Brief:
Look through the entries for the line containing "Ile58Thr, with the". Then output that line and every line after it, exactly, to the end.

Working data:
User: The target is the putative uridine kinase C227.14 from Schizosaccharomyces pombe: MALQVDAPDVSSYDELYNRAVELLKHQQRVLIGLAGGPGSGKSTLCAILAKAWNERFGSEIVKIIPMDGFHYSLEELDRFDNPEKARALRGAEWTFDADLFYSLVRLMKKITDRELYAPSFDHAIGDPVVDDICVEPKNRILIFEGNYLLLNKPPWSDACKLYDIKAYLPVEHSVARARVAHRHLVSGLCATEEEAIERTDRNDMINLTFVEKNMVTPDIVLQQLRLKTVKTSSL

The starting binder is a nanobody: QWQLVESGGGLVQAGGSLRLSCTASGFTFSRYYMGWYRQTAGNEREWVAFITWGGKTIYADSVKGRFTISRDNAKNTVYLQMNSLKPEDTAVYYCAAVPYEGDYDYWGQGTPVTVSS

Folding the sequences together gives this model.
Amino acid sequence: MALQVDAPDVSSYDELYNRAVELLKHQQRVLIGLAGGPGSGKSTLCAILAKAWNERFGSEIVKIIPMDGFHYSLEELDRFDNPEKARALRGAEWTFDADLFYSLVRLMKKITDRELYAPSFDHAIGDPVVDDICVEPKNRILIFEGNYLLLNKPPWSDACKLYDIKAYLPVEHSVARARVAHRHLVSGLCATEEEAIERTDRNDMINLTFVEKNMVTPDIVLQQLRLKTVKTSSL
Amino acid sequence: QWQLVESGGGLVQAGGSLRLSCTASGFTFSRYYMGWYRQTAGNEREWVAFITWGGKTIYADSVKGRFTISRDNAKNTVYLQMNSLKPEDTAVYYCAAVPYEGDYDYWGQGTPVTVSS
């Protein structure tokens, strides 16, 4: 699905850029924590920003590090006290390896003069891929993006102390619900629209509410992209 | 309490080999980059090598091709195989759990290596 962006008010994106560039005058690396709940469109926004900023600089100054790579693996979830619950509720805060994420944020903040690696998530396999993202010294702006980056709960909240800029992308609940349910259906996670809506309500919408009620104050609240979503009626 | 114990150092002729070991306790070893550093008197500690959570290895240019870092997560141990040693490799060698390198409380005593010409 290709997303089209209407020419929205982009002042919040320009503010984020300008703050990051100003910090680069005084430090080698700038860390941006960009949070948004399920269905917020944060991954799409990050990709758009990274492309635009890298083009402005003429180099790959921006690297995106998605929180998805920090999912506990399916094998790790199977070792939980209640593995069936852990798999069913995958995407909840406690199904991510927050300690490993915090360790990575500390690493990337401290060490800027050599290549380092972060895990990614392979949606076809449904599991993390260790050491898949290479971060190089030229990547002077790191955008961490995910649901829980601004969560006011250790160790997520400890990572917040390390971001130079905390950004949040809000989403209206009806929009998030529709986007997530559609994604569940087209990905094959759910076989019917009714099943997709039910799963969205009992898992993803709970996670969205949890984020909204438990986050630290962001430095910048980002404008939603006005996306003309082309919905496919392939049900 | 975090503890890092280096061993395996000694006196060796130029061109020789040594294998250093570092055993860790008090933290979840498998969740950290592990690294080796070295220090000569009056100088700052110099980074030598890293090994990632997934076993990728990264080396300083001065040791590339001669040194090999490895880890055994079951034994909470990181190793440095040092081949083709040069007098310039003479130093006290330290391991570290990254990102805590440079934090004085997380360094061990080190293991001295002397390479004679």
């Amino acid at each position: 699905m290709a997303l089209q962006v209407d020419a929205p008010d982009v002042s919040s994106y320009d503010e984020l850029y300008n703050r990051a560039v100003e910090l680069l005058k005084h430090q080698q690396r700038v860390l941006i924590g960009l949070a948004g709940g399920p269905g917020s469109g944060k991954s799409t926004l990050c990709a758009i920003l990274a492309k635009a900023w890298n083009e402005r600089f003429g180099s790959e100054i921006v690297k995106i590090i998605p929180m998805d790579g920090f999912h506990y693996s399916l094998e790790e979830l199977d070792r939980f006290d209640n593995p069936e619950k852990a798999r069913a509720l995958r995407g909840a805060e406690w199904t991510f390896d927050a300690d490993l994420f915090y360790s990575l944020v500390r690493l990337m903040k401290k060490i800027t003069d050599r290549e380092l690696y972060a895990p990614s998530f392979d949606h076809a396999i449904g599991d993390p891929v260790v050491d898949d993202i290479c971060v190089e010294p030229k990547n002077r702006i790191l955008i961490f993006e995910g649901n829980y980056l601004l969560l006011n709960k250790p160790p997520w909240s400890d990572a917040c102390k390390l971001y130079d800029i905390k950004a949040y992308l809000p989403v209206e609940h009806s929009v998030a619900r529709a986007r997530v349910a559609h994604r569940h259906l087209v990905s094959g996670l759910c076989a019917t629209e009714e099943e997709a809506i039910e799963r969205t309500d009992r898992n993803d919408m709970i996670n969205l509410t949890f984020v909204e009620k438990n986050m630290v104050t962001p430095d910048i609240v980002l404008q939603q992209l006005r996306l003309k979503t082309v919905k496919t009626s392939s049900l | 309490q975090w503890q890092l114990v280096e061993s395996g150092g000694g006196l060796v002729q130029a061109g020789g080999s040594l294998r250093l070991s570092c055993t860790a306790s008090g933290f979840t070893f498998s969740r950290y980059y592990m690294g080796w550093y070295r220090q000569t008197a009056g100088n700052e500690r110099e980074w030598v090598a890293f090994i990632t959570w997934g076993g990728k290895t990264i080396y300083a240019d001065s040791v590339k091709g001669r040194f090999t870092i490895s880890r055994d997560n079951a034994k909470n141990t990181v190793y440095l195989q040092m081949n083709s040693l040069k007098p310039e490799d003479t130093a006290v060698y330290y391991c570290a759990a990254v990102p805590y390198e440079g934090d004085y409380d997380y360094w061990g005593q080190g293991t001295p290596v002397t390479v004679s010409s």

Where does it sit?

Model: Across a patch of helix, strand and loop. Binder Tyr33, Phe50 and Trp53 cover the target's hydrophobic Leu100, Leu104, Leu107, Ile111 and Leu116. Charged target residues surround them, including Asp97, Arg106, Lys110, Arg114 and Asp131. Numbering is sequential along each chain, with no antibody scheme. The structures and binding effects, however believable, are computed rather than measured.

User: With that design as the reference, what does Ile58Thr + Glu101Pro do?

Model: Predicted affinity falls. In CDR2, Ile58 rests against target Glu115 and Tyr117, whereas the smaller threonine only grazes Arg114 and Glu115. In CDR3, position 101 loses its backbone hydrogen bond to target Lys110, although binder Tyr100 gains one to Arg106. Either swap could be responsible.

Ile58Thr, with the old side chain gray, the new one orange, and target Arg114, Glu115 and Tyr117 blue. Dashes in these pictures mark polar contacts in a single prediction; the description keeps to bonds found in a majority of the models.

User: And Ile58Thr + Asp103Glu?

Output:
Ile58Thr, with the old side chain gray, the new one orange, and target Arg114, Glu115 and Tyr117 blue. Dashes in these pictures mark polar contacts in a single prediction; the description keeps to bonds found in a majority of the models.

User: And Ile58Thr + Asp103Glu?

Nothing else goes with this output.